Material to process —

*** Block opens ***

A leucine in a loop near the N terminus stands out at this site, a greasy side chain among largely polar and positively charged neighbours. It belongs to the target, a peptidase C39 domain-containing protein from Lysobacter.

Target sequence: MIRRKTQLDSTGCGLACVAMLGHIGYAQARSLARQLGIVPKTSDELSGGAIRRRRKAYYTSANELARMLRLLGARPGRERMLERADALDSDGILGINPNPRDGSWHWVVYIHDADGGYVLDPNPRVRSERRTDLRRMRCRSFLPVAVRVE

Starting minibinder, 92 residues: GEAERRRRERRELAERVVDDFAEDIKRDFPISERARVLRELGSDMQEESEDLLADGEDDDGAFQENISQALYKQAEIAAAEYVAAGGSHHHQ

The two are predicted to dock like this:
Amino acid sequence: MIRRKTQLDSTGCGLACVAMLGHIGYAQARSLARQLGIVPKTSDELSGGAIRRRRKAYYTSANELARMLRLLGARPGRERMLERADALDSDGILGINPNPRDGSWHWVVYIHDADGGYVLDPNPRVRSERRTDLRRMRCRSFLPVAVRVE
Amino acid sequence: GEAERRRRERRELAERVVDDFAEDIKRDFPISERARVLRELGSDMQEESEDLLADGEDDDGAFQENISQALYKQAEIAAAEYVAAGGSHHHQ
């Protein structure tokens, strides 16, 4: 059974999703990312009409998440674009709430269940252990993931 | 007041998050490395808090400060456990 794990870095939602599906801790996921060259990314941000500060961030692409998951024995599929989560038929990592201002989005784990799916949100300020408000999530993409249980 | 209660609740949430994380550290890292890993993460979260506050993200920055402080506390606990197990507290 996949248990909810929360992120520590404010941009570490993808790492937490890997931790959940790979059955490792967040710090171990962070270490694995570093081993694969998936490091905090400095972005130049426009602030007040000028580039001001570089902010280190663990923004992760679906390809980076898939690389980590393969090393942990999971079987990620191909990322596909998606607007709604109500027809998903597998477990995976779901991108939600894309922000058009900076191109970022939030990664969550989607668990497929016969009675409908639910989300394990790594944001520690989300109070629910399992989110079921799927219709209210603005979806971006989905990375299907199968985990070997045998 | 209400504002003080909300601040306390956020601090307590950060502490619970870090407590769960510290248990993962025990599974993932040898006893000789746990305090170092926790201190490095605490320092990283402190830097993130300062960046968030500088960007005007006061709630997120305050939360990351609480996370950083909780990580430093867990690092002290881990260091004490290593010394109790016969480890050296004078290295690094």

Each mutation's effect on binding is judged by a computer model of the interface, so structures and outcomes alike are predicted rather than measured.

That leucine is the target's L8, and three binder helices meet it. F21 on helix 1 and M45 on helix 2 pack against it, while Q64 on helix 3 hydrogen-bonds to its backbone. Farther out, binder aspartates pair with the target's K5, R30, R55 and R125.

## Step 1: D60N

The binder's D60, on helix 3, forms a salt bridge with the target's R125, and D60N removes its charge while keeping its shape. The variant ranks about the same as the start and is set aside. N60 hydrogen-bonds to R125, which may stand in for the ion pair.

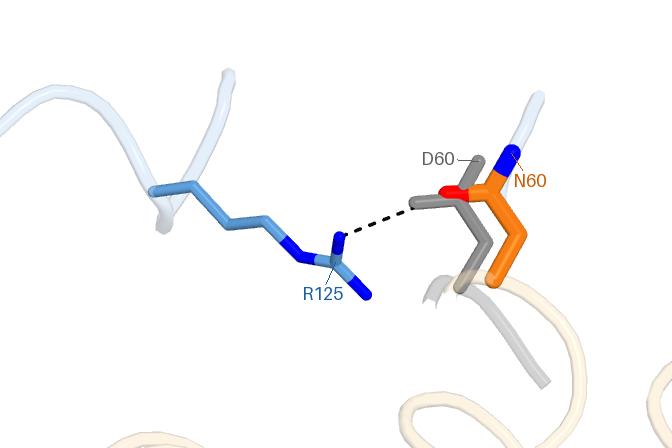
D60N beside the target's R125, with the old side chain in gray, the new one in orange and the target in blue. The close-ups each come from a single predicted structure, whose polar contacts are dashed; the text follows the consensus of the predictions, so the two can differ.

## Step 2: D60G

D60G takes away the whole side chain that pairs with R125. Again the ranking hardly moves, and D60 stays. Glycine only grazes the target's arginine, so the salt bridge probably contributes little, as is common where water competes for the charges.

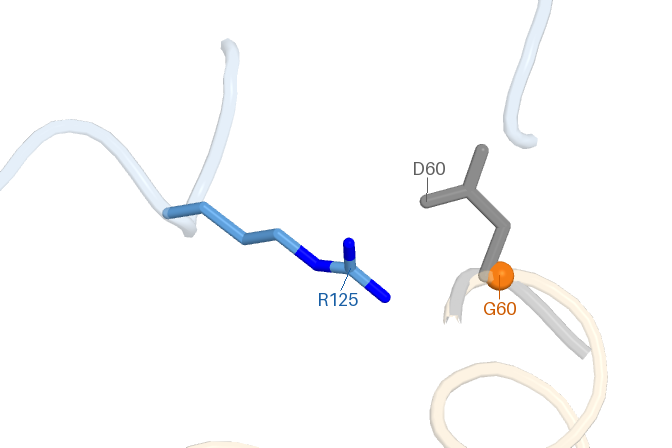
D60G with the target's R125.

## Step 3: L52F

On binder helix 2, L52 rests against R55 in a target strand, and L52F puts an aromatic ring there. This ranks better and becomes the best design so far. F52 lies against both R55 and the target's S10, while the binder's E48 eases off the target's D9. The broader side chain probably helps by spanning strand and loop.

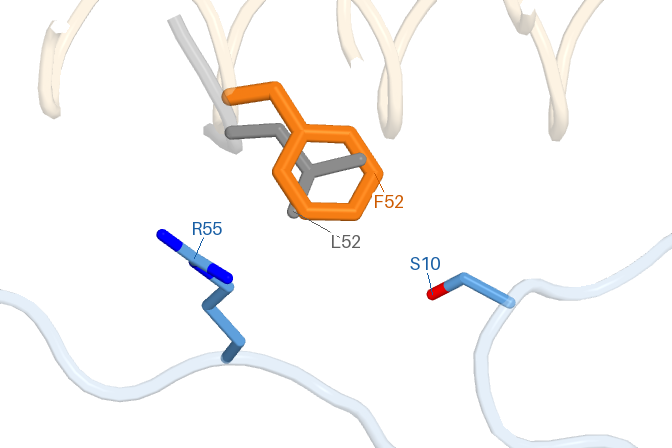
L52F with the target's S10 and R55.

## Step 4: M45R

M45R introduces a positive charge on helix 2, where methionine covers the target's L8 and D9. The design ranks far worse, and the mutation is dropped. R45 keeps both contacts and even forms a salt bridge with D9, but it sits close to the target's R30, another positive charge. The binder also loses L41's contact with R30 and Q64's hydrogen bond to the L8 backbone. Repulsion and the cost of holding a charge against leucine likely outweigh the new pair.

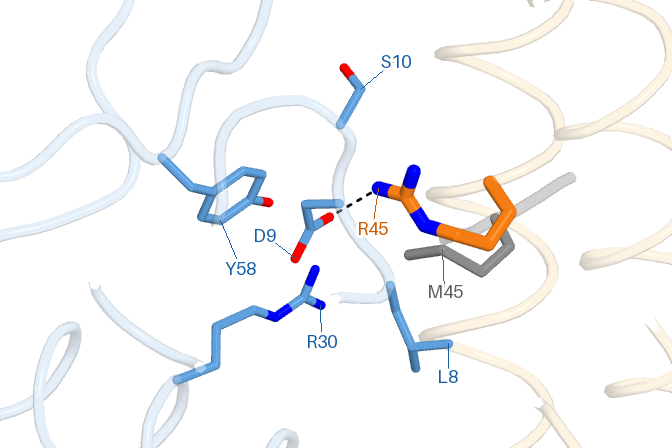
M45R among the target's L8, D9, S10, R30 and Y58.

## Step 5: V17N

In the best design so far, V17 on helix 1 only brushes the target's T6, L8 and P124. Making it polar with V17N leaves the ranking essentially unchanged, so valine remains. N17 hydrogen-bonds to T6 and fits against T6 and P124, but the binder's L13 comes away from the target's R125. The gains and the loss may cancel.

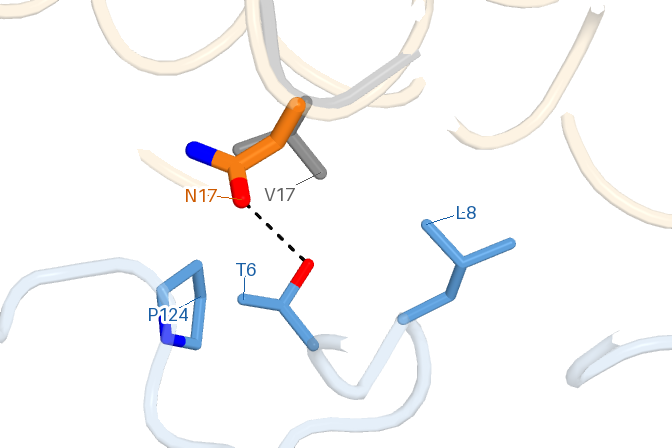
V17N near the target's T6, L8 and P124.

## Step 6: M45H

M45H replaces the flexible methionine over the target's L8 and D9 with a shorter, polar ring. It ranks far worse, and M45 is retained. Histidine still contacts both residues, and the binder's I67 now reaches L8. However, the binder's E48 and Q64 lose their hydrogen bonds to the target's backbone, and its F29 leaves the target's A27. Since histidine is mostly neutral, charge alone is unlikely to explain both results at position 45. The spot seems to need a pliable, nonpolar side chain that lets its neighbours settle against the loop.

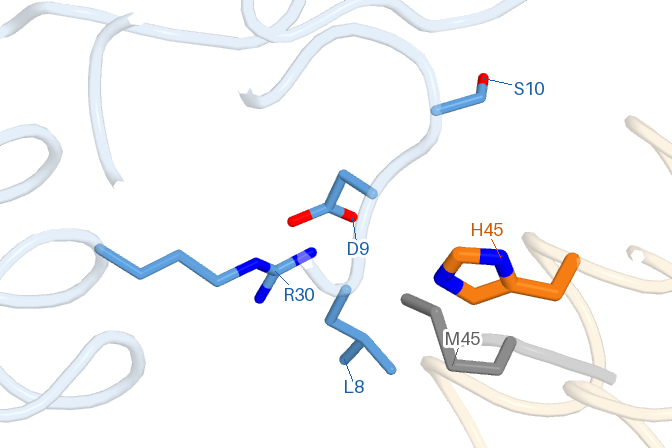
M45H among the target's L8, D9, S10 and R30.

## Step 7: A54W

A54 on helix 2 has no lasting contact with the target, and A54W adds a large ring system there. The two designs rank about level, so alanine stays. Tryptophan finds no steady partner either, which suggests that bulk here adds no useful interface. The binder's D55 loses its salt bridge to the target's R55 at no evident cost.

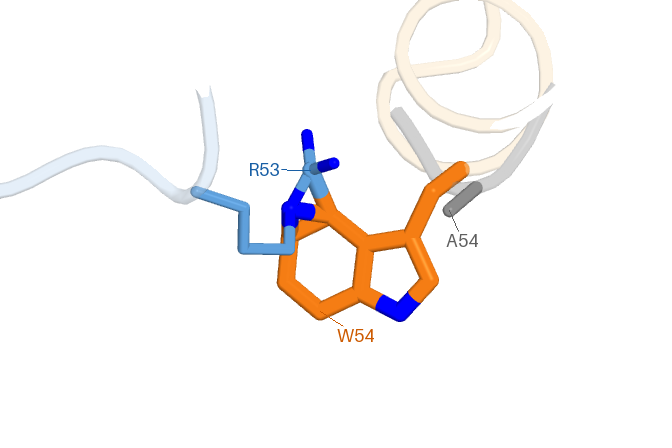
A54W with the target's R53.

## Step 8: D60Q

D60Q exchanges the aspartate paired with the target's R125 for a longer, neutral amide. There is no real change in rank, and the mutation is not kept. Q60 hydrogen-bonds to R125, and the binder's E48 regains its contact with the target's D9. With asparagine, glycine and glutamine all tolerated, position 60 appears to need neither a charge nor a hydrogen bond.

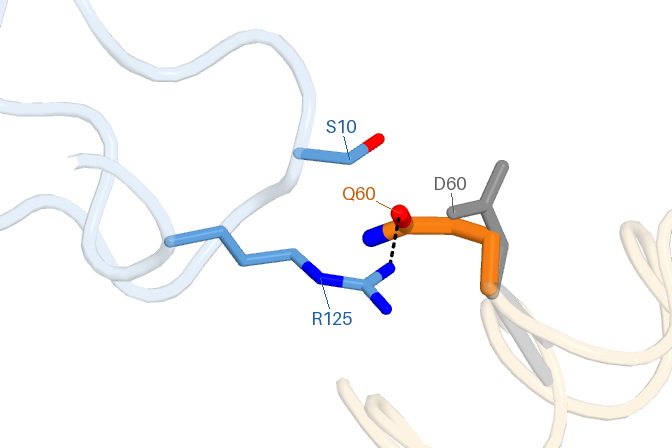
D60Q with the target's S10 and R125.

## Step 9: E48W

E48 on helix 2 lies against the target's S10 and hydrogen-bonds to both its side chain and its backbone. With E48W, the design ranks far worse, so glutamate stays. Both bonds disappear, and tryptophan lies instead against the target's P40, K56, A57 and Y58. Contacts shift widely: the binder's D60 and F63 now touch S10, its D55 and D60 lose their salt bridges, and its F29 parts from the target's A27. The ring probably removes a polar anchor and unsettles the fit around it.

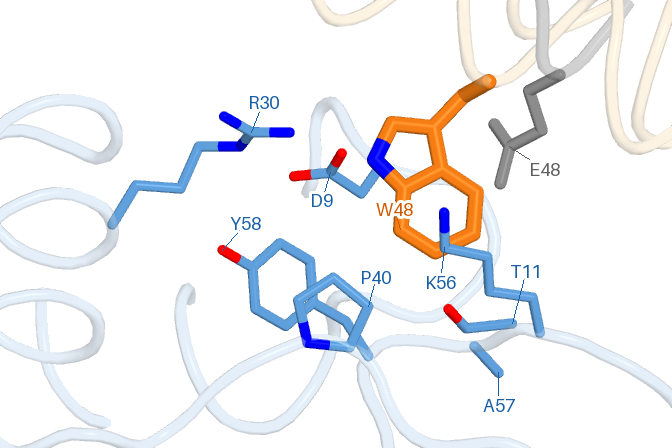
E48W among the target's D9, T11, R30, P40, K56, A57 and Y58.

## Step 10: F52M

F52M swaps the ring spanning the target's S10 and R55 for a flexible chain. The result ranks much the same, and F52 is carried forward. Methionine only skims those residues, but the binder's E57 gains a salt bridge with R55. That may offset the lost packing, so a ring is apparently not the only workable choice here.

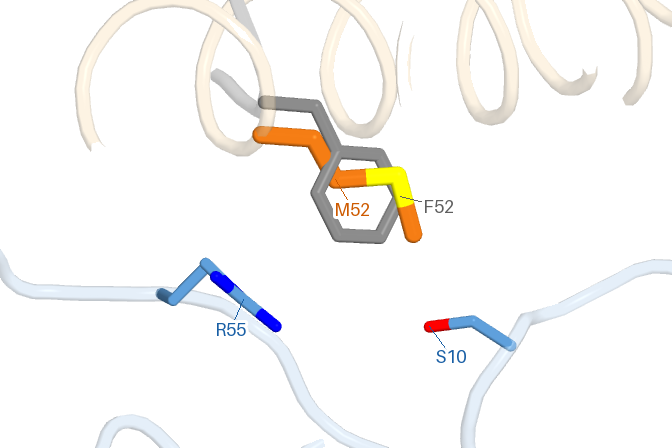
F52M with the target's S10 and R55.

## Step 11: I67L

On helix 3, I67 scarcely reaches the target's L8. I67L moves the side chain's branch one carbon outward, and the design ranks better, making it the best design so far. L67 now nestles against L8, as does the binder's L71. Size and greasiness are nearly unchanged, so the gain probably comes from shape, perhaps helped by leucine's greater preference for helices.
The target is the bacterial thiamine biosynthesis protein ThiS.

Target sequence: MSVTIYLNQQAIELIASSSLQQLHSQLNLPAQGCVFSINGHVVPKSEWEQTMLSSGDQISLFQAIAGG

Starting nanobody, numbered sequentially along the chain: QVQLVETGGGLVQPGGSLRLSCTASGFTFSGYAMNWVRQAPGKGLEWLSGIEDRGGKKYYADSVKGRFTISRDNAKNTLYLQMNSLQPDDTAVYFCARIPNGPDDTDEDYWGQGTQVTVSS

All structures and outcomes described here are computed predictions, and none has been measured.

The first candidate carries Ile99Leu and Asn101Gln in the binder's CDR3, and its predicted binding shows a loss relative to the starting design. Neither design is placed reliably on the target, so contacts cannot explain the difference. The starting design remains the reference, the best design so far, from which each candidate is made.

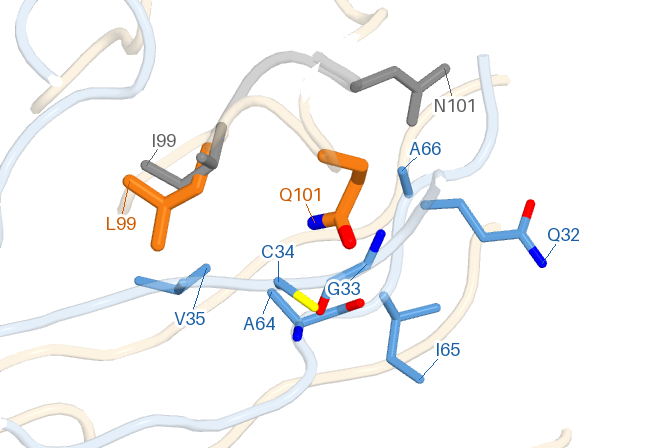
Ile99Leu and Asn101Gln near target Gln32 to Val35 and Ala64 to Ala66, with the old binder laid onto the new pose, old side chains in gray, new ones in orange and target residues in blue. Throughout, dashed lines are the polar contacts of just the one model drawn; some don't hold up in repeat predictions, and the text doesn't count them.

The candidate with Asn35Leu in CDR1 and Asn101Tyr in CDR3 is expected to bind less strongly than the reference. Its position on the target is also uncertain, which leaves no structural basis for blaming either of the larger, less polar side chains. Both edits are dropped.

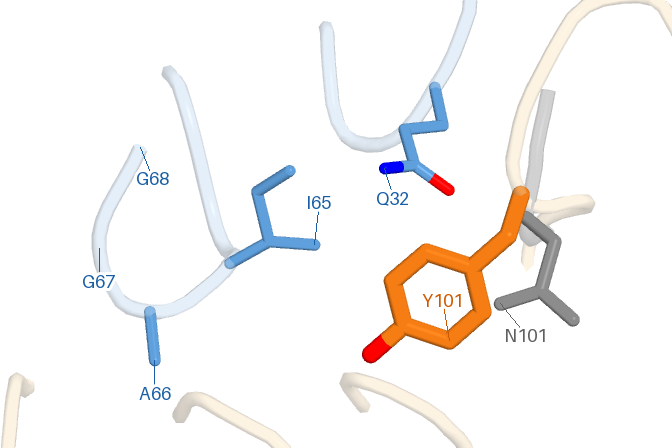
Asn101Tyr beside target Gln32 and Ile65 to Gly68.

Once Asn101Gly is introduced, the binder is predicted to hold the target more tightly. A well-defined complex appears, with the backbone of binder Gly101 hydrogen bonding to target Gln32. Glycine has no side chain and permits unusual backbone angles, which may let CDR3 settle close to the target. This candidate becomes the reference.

*** Block closes ***

Your assignment —
Only the lines starting at the one that includes "## Step 4: M45R" and ending at the one that includes "## Step 5: V17N" should be retyped, exactly, from the records above; no pictures.

Task response —
## Step 4: M45R

M45R introduces a positive charge on helix 2, where methionine covers the target's L8 and D9. The design ranks far worse, and the mutation is dropped. R45 keeps both contacts and even forms a salt bridge with D9, but it sits close to the target's R30, another positive charge. The binder also loses L41's contact with R30 and Q64's hydrogen bond to the L8 backbone. Repulsion and the cost of holding a charge against leucine likely outweigh the new pair.

M45R among the target's L8, D9, S10, R30 and Y58.

## Step 5: V17N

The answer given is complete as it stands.